─── DATA EXTRACTS
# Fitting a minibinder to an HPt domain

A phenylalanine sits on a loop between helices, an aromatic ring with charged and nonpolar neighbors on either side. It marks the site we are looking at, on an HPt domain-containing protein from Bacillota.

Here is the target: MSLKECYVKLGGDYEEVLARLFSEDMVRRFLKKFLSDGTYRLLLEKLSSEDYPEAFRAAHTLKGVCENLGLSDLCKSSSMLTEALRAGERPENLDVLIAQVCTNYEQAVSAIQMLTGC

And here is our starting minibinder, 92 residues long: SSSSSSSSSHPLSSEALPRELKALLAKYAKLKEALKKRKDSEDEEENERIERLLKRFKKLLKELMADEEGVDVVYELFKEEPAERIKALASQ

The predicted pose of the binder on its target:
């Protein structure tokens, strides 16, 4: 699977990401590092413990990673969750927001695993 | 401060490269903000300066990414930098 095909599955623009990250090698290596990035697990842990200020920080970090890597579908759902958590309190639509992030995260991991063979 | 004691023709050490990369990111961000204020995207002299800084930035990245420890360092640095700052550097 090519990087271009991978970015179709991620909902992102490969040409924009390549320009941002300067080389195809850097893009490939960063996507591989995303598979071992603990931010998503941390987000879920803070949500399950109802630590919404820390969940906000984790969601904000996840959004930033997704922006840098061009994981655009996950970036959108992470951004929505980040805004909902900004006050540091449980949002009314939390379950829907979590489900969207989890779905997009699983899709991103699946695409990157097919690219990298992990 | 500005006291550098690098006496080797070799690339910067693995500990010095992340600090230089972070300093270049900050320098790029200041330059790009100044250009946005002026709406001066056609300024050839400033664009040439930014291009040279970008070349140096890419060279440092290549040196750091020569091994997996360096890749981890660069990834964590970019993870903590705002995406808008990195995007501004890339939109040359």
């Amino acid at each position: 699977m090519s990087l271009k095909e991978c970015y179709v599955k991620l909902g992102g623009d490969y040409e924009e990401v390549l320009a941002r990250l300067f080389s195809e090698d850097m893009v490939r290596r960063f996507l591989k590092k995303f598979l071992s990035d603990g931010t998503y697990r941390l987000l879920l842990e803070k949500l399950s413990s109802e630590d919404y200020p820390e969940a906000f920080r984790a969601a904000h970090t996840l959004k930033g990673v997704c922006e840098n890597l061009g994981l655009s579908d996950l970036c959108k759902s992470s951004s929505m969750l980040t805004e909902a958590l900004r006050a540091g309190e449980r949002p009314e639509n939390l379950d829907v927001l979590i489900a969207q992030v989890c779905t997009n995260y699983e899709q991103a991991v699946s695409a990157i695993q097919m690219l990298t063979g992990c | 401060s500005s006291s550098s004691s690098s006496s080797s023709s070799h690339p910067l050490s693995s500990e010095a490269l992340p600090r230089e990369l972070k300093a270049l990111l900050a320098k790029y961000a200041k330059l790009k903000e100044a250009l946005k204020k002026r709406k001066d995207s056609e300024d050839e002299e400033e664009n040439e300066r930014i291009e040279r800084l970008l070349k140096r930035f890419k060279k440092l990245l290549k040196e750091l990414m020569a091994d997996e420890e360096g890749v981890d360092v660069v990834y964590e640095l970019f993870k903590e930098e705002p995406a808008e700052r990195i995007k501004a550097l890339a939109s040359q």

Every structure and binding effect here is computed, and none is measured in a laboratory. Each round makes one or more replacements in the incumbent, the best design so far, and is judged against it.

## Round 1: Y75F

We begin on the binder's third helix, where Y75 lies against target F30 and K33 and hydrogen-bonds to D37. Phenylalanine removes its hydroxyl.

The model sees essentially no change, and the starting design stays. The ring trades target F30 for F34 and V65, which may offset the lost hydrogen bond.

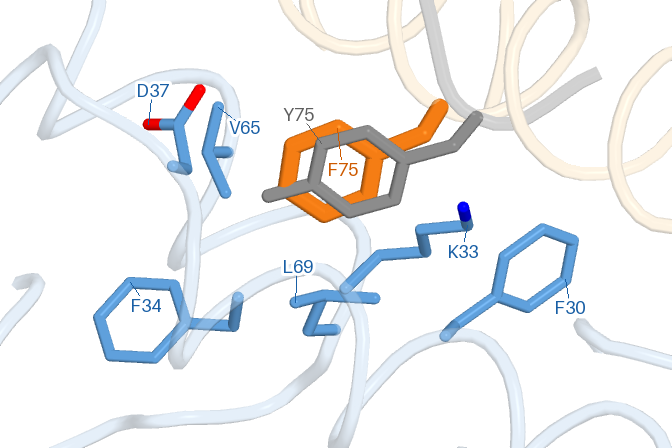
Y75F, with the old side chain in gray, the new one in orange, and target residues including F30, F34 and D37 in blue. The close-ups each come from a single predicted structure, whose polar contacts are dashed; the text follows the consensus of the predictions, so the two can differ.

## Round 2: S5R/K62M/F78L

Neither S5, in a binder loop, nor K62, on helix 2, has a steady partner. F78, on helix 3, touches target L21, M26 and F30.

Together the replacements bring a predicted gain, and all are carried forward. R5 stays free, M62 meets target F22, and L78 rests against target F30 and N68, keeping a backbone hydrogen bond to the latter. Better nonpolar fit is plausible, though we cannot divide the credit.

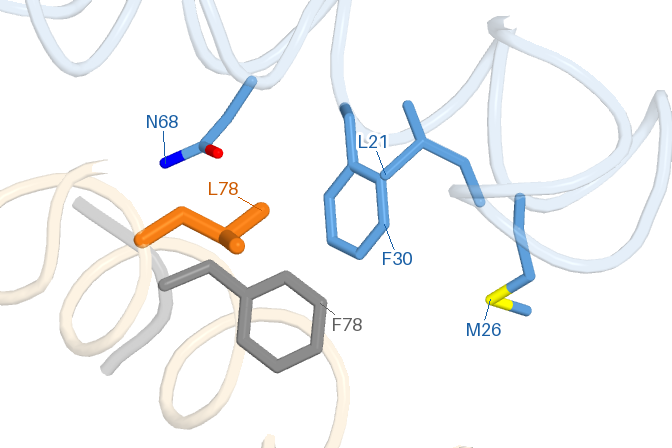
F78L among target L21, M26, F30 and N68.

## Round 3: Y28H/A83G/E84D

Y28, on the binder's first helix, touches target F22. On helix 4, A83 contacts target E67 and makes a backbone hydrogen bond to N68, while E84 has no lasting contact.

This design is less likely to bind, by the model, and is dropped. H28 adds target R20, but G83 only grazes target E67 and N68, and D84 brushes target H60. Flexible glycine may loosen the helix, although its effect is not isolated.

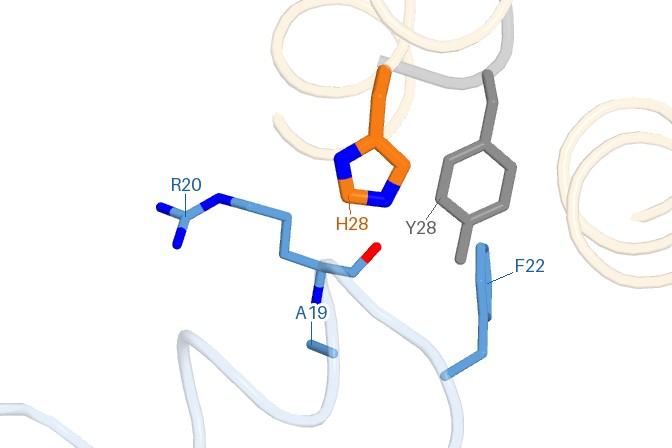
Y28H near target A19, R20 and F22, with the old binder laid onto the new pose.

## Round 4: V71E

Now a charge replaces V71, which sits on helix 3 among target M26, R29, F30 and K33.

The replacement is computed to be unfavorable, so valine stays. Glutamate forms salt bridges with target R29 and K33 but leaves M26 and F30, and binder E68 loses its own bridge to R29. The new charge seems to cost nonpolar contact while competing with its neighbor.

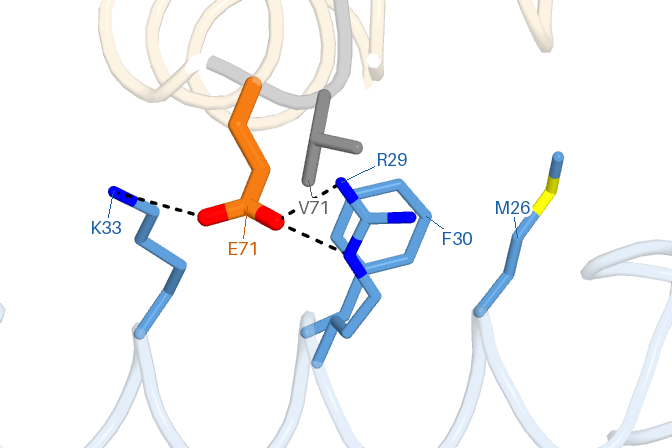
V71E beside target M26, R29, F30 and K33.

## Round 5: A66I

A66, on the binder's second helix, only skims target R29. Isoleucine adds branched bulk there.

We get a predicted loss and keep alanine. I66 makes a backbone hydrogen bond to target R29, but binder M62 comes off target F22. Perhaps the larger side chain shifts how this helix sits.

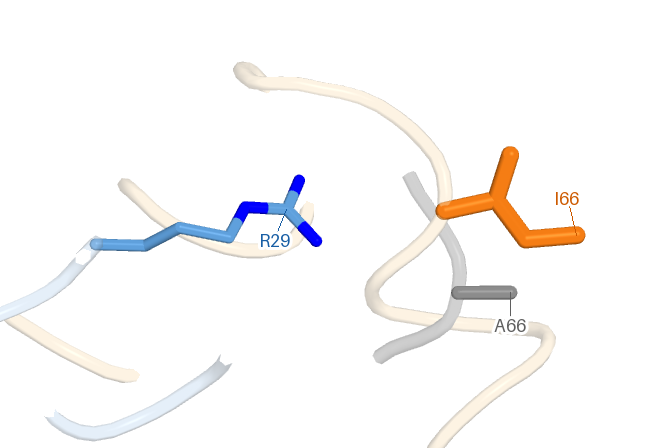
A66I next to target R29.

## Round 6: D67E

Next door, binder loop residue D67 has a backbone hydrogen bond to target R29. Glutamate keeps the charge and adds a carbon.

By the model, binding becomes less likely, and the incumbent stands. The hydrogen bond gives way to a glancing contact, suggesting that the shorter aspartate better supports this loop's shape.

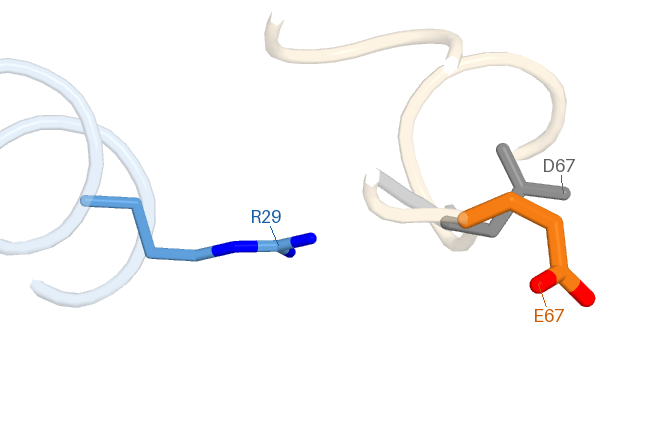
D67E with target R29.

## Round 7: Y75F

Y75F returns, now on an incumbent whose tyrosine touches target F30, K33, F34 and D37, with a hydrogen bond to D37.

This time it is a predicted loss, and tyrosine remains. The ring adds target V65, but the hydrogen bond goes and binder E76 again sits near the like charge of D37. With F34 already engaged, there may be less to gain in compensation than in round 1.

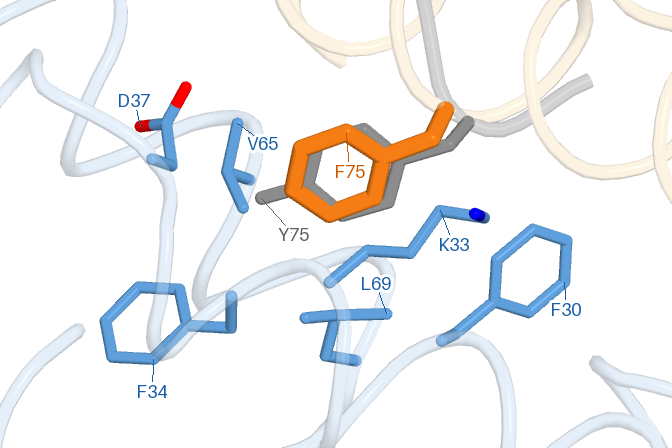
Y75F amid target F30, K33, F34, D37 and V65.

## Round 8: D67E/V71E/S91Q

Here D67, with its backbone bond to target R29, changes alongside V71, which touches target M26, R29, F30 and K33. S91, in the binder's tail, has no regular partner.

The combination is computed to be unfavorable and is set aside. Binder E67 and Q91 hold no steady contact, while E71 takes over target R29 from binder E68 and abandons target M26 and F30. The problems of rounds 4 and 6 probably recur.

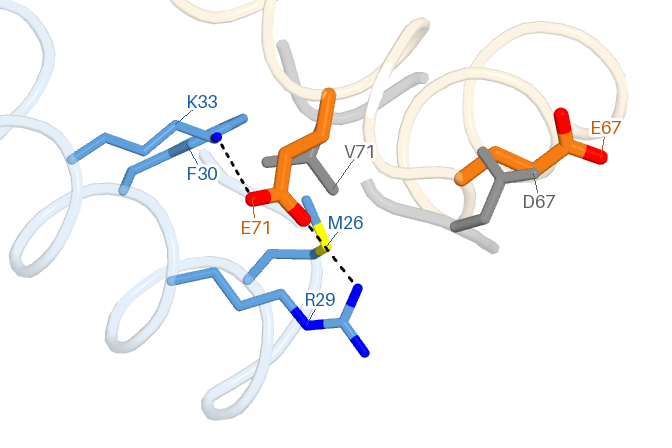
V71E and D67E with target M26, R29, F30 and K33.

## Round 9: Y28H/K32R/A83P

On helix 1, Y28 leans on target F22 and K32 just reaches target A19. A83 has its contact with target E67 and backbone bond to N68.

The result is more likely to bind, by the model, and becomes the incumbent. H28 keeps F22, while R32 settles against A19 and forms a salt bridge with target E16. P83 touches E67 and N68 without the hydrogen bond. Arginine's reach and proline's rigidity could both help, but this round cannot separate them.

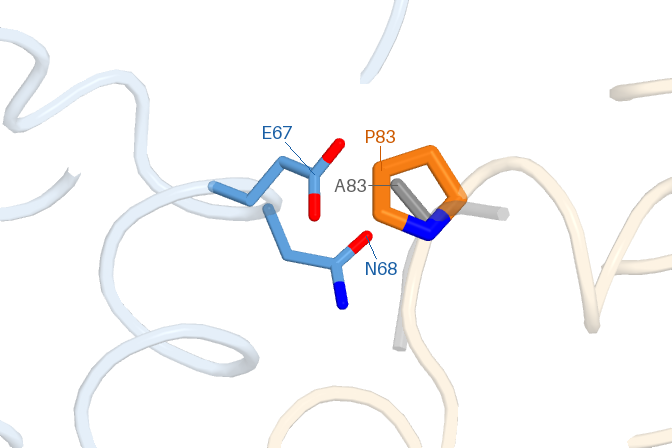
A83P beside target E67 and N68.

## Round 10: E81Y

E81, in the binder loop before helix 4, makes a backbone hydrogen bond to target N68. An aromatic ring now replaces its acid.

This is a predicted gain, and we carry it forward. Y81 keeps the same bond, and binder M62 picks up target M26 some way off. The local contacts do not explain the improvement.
──────
Copy down every line of the entries containing the word "computed".

RESULT FOR THIS TASK:
Every structure and binding effect here is computed, and none is measured in a laboratory. Each round makes one or more replacements in the incumbent, the best design so far, and is judged against it.
The replacement is computed to be unfavorable, so valine stays. Glutamate forms salt bridges with target R29 and K33 but leaves M26 and F30, and binder E68 loses its own bridge to R29. The new charge seems to cost nonpolar contact while competing with its neighbor.
The combination is computed to be unfavorable and is set aside. Binder E67 and Q91 hold no steady contact, while E71 takes over target R29 from binder E68 and abandons target M26 and F30. The problems of rounds 4 and 6 probably recur.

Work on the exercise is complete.